Questo è il principio espresso con sentenza n. 21286/2015 dalla Corte di Cassazione, alla quale si era rivolta la liquidatrice di una società lamentando l’illegittimità costituzionale dell’art. 2495 c.c. in combinato disposto con l’art. 101 L.F. dopo che la Corte d’Appello di Milano aveva rigettato il reclamo proposto contro la sentenza dichiarativa del fallimento della società, emessa dal Tribunale, previa declaratoria di inammissibilità della proposta di concordato preventivo, presentata dalla medesima.

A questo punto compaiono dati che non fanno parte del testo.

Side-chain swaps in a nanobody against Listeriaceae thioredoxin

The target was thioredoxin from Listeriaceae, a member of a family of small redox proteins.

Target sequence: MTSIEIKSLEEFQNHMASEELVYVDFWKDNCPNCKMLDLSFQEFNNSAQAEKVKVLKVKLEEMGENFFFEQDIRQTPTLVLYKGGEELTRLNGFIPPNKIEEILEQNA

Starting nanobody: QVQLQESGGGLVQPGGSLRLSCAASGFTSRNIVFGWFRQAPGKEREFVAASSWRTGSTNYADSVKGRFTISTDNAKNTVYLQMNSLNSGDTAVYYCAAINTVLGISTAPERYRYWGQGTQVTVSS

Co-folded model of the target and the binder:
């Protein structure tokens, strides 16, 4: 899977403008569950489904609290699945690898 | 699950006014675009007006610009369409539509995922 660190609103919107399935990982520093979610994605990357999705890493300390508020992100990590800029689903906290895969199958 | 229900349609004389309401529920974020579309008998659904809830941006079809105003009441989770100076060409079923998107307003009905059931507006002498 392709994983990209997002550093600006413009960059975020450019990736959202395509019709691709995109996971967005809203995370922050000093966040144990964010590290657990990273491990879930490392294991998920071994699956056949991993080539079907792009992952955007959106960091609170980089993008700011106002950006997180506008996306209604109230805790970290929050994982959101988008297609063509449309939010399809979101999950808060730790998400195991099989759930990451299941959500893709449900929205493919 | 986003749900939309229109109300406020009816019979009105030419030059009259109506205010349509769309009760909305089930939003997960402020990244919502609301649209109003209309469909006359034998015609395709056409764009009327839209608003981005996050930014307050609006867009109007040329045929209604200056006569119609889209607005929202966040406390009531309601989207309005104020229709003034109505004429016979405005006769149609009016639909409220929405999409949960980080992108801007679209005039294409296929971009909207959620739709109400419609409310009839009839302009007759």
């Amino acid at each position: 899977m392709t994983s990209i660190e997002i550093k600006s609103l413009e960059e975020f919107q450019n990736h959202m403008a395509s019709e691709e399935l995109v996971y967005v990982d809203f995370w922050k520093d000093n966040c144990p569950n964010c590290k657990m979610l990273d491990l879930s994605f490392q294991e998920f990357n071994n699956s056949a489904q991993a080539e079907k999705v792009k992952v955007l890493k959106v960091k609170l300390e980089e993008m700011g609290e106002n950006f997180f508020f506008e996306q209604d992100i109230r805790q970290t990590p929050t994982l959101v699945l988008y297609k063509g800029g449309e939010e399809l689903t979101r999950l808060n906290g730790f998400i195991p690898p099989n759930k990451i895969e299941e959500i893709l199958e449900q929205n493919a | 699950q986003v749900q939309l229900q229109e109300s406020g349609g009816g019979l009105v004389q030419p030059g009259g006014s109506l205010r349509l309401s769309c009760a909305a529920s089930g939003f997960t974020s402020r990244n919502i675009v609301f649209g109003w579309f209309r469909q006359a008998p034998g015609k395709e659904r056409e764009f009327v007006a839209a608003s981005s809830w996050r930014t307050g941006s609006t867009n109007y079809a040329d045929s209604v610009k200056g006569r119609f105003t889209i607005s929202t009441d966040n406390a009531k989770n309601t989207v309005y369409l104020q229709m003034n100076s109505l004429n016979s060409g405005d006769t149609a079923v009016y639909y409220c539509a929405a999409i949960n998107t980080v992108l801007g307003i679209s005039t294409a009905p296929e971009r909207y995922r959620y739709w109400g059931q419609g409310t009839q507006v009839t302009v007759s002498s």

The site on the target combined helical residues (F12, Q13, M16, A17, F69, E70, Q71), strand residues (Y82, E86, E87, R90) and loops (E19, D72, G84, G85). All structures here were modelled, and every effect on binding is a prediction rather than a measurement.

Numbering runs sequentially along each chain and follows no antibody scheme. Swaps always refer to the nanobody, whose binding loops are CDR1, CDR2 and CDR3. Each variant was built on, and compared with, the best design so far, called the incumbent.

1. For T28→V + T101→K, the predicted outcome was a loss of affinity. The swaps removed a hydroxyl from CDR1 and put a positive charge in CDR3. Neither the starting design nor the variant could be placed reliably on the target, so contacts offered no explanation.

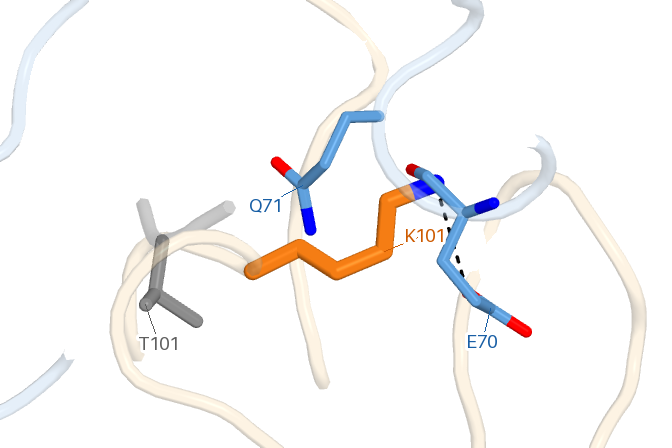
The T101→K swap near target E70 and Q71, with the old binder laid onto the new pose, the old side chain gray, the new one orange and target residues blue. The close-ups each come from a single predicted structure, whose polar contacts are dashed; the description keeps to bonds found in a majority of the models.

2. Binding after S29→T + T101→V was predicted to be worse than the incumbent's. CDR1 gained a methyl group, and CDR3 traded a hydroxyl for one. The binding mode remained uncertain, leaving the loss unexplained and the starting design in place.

La Corte ha ritenuto infondata la questione di legittimità costituzionale sollevata dalla ricorrente sul presupposto che “la cancellazione della società dal registro delle imprese, che ne determina l’estinzione, deriva dalla scelta dei suoi organi che, essendo perfettamente in grado di valutarne le conseguenze, non possono poi pretendere che in capo all’ente estinto residui la legittimazione ad accedere alla procedura concorsuale minore (che presuppone, in primo luogo, l’esistenza di un’impresa, ancorchè in stato di crisi) nel caso in cui sia presentata nei suoi confronti domanda di fallimento entro il termine di cui alla L. Fall., art. 10.“
Infatti, alla società che ha cessato la propria attività di impresa e si è cancellata dal registro delle imprese, è precluso l’accesso alla procedura concorsuale minore, stante il difetto del bene al cui risanamento il concordato tende, ovvero la risoluzione della crisi di impresa.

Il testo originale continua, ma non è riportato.